People sometimes ask if I am a cat person or a dog person and I never quite know how to answer.
In truth I’ve had a mix of dogs and cats since I was about 14, and I really can’t imagine life without both. There is no either/or. I like them for different reasons, and over the years that means that I have given my heart to 9 cats and 4 dogs. It also means that I have had my heart broken by 8 cats and 3 dogs. This is what it means to be an animal person. You will give your heart to what cannot outlive you. You will pour love and care and concern (and often large amounts of money) into an animal and it will reward you with purring and barking and doggy smiles and cat drool (and barfing on your shoes), until the day it can’t.
As I type this, brave, brave sir Toby is slowly walking around my back yard. I am sitting on a chair and working away, and he is doing his best impression of a brave explorer cat. I’m keeping a watchful eye out for the bully magpies.

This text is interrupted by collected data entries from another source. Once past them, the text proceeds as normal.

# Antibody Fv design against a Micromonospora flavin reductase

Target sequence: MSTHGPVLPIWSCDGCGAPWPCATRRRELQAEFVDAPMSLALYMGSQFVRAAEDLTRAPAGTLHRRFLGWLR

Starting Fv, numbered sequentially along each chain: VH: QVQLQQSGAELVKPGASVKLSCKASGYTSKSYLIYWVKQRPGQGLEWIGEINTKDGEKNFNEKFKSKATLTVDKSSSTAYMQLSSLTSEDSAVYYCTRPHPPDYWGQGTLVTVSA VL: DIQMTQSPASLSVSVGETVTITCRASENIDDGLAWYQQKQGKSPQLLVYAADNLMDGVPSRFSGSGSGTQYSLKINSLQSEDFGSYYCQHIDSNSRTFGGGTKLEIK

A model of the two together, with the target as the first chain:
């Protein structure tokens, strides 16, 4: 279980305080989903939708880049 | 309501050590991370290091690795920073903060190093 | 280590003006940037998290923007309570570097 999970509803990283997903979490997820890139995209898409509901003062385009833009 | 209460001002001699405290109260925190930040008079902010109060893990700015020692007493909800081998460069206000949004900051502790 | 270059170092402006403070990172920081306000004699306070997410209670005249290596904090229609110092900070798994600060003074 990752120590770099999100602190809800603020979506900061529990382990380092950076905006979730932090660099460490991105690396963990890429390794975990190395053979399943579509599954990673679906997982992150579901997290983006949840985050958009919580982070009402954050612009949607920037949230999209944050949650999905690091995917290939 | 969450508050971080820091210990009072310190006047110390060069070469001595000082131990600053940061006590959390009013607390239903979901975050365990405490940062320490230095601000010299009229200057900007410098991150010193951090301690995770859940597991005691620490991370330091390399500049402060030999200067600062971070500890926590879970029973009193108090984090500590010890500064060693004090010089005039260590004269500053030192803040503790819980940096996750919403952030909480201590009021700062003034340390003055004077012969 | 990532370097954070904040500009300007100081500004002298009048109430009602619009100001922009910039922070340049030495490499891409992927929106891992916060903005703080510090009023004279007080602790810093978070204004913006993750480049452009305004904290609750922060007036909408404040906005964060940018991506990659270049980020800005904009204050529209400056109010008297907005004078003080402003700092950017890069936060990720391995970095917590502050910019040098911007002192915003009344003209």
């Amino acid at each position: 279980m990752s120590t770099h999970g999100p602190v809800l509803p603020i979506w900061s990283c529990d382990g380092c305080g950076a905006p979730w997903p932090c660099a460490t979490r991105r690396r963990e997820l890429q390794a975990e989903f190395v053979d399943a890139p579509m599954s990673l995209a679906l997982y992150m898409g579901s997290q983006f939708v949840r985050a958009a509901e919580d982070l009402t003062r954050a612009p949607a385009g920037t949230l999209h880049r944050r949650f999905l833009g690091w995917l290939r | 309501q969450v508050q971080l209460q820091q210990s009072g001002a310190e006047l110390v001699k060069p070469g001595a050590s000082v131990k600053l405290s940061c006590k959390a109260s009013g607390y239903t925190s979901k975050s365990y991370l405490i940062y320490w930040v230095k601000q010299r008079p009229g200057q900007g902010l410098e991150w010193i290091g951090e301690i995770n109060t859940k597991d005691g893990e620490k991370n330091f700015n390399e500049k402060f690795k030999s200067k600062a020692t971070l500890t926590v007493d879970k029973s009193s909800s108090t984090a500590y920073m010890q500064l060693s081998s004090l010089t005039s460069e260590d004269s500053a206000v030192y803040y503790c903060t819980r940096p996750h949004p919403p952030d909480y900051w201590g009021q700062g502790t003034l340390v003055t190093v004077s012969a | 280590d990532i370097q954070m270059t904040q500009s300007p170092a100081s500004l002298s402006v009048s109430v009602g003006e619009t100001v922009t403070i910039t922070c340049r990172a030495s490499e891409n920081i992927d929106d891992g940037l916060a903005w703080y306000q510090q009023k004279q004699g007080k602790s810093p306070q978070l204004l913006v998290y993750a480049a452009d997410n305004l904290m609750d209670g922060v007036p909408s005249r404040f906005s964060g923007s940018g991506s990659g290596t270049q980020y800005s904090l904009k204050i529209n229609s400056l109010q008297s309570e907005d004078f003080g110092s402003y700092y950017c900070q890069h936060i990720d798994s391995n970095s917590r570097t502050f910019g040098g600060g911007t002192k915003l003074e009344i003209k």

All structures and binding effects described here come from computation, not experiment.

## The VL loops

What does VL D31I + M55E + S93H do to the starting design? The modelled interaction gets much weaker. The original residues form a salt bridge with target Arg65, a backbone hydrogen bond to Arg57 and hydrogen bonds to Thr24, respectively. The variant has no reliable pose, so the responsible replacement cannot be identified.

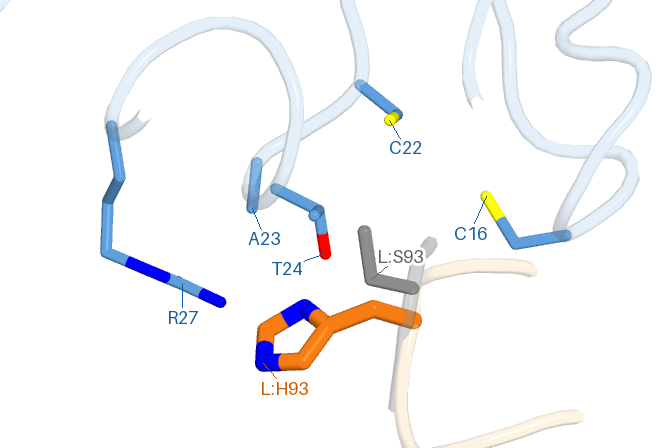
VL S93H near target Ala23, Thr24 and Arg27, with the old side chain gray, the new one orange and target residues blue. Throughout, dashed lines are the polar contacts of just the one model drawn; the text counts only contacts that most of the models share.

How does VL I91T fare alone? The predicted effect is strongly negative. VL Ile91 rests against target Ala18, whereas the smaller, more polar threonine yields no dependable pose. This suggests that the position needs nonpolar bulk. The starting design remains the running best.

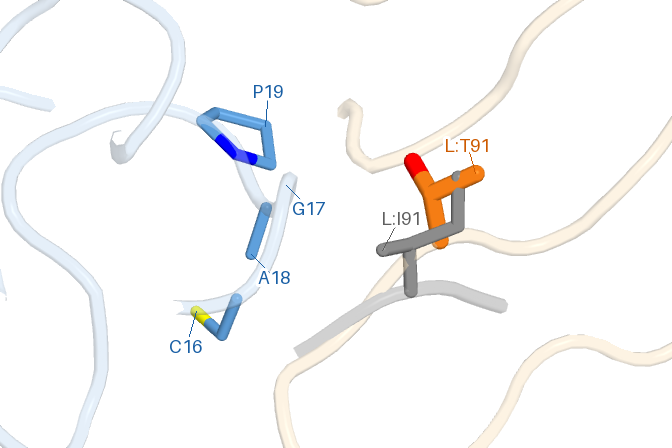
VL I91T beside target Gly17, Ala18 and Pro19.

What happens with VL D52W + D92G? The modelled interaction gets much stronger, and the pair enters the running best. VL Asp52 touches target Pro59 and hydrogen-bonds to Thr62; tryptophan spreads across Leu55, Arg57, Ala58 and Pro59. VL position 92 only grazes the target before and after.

This is Toby’s last day. The vet and I, in February, thought that he might make it 2 months with the pancreatitis, but he’s actually made it 5. Now there are more days with strong pain medication than without, Subcutaneous fluids every night, and he’s starting to eat less and hide more. He is slowing down and it is time.
Today is a glorious last day. Crab for breakfast, cuddles in the chair in my office. He has been laying in the sunshine, and in a few hours we will drive to the vet. I have promised him that I will stay with him to the end. My voice will be the last thing he hears. I will scratch his ears until there is nothing left to feel. I’ll get his ashes back and he’ll go under Gabe’s tree, next to Maggie and Delta.
My heart is broken and it will be more so after tonight.
It is but a trifle. The smallest bit of inconvenience to have shared 7 spectacular years with Brave, Brave Sir Toby.